Today is Armistice Day -- also known as Remembrance Day-- when we commemorate the armistice signed between the Allies of World War I and Germany at Compiègne, France, for the cessation of hostilities on the Western Front, which took effect at exactly 11am — the "eleventh hour of the eleventh day of the eleventh month" of 1918. While this was the official date to mark the end of the First World War, it has since become the day on which many allied nations rememeber all members of the armed forces who were killed during the Second World War and in all conflicts since.
I was often taken by my father as a child to the ceremony at the Cenotaph in London's Whitehall, which is the official memorial for the so-called Unknown Soldier. My father was a Flight Leiutenant in the Royal Airforce during the Second World War. Although he didn't see active service, he was a member of the Association of Jewish Ex-service Men, called AJEX, and marched past the Senataph the Sunday following 11th November each year for a special Jewish ceremony.
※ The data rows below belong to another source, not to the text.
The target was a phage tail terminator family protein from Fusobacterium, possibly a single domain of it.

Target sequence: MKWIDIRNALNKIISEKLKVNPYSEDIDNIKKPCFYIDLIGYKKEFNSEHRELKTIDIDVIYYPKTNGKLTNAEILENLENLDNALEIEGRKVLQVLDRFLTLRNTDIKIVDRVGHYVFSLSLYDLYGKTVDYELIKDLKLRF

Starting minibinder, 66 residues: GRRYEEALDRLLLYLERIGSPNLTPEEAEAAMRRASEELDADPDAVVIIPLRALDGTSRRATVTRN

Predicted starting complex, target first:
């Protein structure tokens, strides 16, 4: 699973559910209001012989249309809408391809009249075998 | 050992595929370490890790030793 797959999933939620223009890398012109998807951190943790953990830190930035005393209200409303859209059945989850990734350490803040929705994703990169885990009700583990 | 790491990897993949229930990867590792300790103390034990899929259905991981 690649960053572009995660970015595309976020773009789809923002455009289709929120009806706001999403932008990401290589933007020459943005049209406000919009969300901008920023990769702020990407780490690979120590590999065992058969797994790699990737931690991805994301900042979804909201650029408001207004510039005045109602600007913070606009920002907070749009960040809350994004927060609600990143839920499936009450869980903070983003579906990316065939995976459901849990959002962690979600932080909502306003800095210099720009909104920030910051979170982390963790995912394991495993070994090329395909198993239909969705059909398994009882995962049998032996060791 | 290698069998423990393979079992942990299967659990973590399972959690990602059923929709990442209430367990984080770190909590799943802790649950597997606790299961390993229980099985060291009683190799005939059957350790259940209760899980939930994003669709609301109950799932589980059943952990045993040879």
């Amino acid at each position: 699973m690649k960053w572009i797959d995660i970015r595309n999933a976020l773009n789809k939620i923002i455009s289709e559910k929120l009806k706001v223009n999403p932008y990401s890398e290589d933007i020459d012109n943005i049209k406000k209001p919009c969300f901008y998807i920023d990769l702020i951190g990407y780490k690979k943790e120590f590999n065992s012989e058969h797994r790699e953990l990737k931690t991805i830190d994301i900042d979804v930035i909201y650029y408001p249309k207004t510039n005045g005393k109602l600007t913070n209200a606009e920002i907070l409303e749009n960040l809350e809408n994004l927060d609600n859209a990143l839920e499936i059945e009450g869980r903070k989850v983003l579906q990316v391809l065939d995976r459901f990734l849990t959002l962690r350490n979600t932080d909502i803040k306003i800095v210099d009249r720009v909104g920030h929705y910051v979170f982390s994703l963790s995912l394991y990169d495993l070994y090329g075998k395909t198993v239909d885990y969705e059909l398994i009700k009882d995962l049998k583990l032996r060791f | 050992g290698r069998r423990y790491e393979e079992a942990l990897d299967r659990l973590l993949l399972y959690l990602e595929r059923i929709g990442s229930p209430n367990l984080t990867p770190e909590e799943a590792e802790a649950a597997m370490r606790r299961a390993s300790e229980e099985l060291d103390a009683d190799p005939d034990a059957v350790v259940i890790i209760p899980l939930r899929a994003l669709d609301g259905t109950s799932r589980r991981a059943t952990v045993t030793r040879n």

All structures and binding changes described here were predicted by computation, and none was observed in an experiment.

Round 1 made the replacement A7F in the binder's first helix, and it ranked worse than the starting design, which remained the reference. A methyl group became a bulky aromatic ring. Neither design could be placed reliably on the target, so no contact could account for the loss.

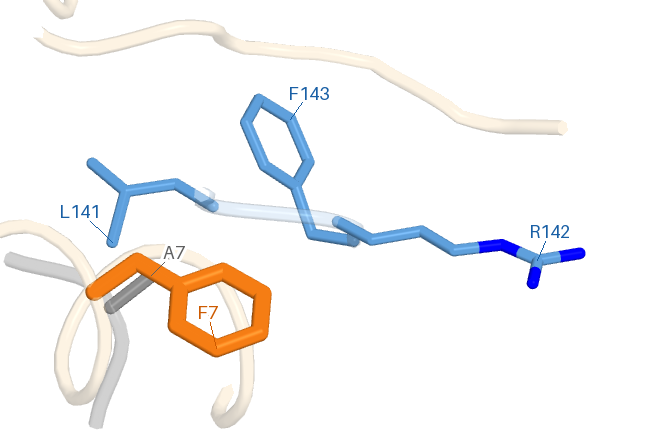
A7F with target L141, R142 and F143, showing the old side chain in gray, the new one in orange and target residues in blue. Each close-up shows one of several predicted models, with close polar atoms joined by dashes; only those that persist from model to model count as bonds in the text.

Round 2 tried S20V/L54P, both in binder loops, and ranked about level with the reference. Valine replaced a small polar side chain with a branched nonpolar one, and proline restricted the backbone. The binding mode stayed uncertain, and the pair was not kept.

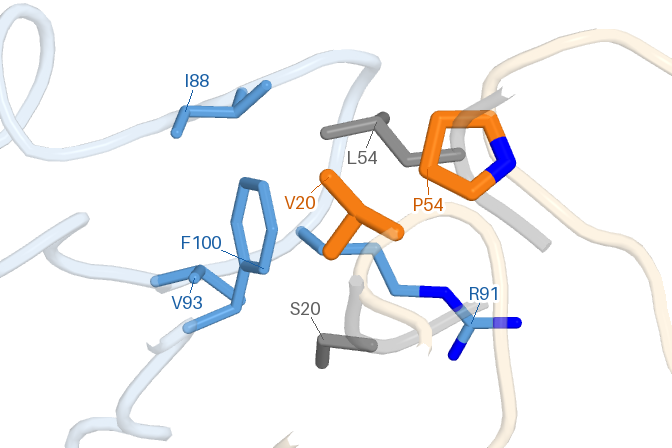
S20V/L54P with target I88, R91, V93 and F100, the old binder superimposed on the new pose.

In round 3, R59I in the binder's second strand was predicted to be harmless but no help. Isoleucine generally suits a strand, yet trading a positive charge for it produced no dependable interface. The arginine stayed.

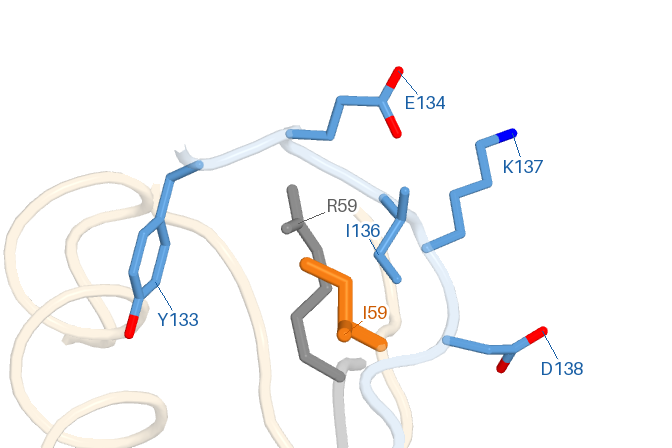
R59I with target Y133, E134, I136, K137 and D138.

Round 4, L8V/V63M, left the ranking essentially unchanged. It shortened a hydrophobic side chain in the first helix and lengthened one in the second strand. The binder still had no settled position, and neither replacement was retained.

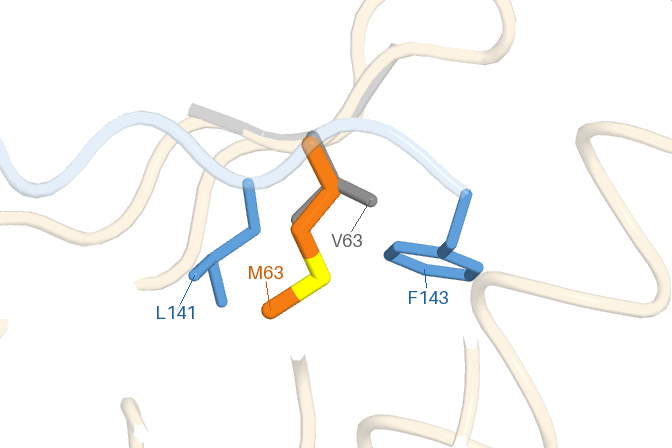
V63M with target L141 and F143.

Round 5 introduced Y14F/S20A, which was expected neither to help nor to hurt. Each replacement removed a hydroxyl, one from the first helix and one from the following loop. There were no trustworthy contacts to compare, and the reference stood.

Today is a particularly significant anniversary, because it was 90 years ago, two years after the end of the First World War, that the white-marble Cenotaph was unveilled right in the middle of Whitehall, halfway between Trafalgar Square and the Houses of Parliament.
Millions of young men, on all sides, many as young as 15, died in these two terrible world wars. Ironically, the first was dubbed 'the war to end all wars', only to be followed 22 years later by a war which culminated in the use of the nuclear bomb.
In Britain, specially made poppy badges are sold to raise money for injuured soldiers and bereaved families. People commonly wear these on their lapels during the week leading up to Armstice Day itself.
This is an important day, which has much meaning for me. I was only born 12 years after the last person was gassed in the concentration camps. We should never forget the soldiers you gave their lives to stop Nazi Germany from taking over the world. It won't be long before no one is still alive who experienced either world wars. But we should also never forget those soldiers on all sides of these and every conflict, who have lost their lives in war.
At 11am today, millions of us here in Europe stood for a two-minute silence to relfect on all those fallen soldiers. I hope the practice endures long after all those involved has passed on. We cannot ever afford to forget the horrors of war.
May you, my dear Yael, never know what war is, only having to enduring it in history lessons.
But on a lighter note, today is also St. Martin's day. Don't ask me its historical significance. But what I do know is that it is a night when people go out to goose feasts. Your grandfather is just about to leave for one himself. I love goose. Bon appetite!